The Green Man: the desire for deeper connections with nature
DOI:
https://doi.org/10.60162/swamphen.6.11398Keywords:
ecocriticism, critical plant studies, cultural studiesAbstract
In an epoch of compromised ecologies and parallel changes in human perceptions of nature, this paper charts the development of the Green Man or Foliate Face in art and architecture. The Green Man first appeared in France in the 1st century and flourished in British architecture in the 11–15th centuries. This pagan character was a Wildman, worshipped as both an apotropaic and benevolent spirit, associated with fertility. This paper provokes an inquiry into whether the leafy extrusions from Green Man’s mouth are a form of nonhuman desiring language, a means of communicating with the plant world, or merely a site of vegetal genesis and agency.

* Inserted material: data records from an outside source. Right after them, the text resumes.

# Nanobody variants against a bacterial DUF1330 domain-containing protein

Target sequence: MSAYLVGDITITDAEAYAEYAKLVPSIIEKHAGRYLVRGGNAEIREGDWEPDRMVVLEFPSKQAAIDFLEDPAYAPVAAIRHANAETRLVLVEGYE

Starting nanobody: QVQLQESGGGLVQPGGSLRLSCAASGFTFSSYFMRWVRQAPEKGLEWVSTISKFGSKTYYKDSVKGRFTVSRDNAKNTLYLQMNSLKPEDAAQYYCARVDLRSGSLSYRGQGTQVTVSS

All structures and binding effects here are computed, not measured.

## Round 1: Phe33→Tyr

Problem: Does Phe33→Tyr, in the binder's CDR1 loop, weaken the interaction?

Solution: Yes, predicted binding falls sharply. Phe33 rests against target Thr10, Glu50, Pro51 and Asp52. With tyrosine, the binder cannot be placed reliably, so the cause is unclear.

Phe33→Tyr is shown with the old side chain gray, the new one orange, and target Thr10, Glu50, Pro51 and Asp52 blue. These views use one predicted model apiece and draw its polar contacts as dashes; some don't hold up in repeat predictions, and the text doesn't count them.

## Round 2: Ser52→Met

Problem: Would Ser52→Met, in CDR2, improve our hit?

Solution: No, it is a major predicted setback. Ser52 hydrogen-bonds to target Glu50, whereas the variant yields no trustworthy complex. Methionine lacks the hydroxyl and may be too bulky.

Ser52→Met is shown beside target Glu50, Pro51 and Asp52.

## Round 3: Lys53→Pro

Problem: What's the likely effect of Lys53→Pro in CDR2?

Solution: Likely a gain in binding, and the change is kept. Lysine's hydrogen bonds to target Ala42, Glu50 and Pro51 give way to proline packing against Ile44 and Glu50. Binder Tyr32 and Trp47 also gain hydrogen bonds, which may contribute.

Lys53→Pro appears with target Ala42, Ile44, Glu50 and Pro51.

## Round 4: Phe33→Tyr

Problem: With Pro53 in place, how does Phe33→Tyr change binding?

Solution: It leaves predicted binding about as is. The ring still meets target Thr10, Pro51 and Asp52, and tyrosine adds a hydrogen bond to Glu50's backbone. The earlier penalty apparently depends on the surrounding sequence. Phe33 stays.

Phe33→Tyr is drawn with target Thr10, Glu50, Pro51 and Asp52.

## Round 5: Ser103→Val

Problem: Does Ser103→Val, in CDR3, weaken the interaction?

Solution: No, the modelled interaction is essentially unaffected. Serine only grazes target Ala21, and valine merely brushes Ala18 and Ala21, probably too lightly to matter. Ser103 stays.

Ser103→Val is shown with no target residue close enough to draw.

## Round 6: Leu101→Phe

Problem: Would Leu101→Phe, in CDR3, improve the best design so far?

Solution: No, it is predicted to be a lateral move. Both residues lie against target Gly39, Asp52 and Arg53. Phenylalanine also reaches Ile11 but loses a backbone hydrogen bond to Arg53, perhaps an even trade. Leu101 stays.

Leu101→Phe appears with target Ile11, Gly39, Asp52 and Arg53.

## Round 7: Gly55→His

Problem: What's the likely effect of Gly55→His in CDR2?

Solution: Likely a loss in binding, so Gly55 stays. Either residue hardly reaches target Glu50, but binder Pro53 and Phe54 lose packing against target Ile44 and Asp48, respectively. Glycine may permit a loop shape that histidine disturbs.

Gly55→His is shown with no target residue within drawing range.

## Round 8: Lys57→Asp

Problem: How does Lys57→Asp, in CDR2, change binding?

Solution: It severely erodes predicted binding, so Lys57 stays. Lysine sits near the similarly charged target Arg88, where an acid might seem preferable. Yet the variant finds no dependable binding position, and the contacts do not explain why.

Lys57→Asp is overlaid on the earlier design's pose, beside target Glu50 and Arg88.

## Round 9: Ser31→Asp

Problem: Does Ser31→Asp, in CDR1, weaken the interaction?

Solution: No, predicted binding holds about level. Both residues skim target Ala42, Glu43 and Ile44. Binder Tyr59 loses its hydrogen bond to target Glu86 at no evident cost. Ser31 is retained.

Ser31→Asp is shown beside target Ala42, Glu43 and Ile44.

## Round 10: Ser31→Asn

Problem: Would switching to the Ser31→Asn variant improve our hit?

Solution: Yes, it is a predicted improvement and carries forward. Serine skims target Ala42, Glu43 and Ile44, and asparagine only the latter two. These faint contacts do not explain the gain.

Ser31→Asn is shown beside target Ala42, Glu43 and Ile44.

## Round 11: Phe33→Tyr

In contemporary visual art, the concept of the Green Man or the hybrid plant–animal has emerged anew, no doubt in response to climate change fears and diminishing ecodiversities. Edourdo Kac’s 'Enigma', for instance, is a genetically modified petunia flower, created from Kac’s DNA, combining human and plant genes in the one plant. This paper draws on the plant philosophy of Michael Marder and traces the Green Man plant–human hybrid into the present, as a means of documenting the way nature thinks through humans.